== Exercise data ==
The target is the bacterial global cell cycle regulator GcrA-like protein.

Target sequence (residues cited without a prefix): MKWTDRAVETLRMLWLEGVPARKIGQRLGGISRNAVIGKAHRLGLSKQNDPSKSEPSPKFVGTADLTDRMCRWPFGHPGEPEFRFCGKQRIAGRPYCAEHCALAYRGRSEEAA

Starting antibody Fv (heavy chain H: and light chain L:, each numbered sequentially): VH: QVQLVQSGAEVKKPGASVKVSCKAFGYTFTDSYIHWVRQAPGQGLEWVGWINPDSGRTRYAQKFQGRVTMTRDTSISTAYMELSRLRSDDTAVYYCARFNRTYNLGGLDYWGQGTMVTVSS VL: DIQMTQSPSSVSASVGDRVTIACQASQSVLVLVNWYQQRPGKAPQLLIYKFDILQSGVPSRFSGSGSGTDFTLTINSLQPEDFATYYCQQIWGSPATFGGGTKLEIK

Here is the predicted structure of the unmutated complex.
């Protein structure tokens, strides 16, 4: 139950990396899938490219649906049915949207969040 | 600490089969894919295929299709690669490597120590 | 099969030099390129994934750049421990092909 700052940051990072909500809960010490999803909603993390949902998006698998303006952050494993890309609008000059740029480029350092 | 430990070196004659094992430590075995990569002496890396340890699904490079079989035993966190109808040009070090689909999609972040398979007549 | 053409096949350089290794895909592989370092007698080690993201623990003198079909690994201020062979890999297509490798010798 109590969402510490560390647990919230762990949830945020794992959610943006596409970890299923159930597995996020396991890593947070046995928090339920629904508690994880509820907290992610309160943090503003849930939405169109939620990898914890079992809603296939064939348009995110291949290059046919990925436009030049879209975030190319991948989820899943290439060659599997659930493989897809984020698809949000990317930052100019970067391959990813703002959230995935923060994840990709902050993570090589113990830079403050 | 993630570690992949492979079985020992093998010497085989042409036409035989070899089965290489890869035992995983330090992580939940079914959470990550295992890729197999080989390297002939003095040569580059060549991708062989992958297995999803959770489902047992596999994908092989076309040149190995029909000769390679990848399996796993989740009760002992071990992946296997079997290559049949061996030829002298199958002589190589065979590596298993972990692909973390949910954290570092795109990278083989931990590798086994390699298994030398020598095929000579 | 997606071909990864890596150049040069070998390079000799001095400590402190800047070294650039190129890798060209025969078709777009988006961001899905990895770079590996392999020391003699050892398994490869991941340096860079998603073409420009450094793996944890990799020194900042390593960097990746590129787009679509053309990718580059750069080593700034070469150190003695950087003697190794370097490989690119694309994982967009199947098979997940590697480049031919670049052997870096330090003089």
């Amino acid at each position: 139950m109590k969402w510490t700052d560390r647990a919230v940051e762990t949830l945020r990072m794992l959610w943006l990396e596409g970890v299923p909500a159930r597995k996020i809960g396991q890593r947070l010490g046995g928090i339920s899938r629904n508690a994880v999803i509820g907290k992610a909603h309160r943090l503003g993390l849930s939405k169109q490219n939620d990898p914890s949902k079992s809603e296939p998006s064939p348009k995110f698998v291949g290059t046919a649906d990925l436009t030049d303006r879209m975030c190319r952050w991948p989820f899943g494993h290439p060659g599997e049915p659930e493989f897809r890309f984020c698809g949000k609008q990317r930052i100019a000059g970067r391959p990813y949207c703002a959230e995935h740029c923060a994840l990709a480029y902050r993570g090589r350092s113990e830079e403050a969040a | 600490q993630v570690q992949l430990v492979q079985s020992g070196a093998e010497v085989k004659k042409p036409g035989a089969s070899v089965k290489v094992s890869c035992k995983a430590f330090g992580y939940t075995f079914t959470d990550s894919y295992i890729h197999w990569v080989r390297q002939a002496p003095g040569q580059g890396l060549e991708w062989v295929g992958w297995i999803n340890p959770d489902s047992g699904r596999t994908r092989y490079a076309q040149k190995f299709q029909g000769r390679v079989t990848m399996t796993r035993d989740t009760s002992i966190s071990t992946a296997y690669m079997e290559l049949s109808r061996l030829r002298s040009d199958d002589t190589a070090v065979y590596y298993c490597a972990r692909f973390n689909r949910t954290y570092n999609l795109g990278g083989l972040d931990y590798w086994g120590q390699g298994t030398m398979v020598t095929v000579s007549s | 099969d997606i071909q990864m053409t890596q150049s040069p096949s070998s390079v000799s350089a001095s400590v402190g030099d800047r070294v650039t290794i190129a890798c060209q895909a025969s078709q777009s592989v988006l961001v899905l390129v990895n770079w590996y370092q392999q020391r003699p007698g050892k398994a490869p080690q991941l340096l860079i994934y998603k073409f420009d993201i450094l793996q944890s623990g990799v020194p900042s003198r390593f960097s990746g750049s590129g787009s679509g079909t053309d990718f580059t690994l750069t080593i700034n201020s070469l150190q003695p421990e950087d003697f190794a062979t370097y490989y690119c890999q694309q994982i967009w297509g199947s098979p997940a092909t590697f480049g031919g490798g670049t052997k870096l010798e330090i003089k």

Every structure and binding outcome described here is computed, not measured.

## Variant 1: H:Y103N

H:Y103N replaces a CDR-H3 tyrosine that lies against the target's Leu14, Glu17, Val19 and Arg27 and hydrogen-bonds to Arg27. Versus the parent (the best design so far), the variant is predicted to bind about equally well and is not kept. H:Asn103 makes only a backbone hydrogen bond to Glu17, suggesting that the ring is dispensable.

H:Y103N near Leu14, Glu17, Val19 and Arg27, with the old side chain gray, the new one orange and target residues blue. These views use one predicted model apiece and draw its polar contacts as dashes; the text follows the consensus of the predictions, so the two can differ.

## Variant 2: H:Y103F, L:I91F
===
Problem to work on: Produce a word-for-word copy of everything above from the line holding "Starting antibody Fv" down to the line holding "Here is the", with both of those lines kept.

Output:
Starting antibody Fv (heavy chain H: and light chain L:, each numbered sequentially): VH: QVQLVQSGAEVKKPGASVKVSCKAFGYTFTDSYIHWVRQAPGQGLEWVGWINPDSGRTRYAQKFQGRVTMTRDTSISTAYMELSRLRSDDTAVYYCARFNRTYNLGGLDYWGQGTMVTVSS VL: DIQMTQSPSSVSASVGDRVTIACQASQSVLVLVNWYQQRPGKAPQLLIYKFDILQSGVPSRFSGSGSGTDFTLTINSLQPEDFATYYCQQIWGSPATFGGGTKLEIK

Here is the predicted structure of the unmutated complex.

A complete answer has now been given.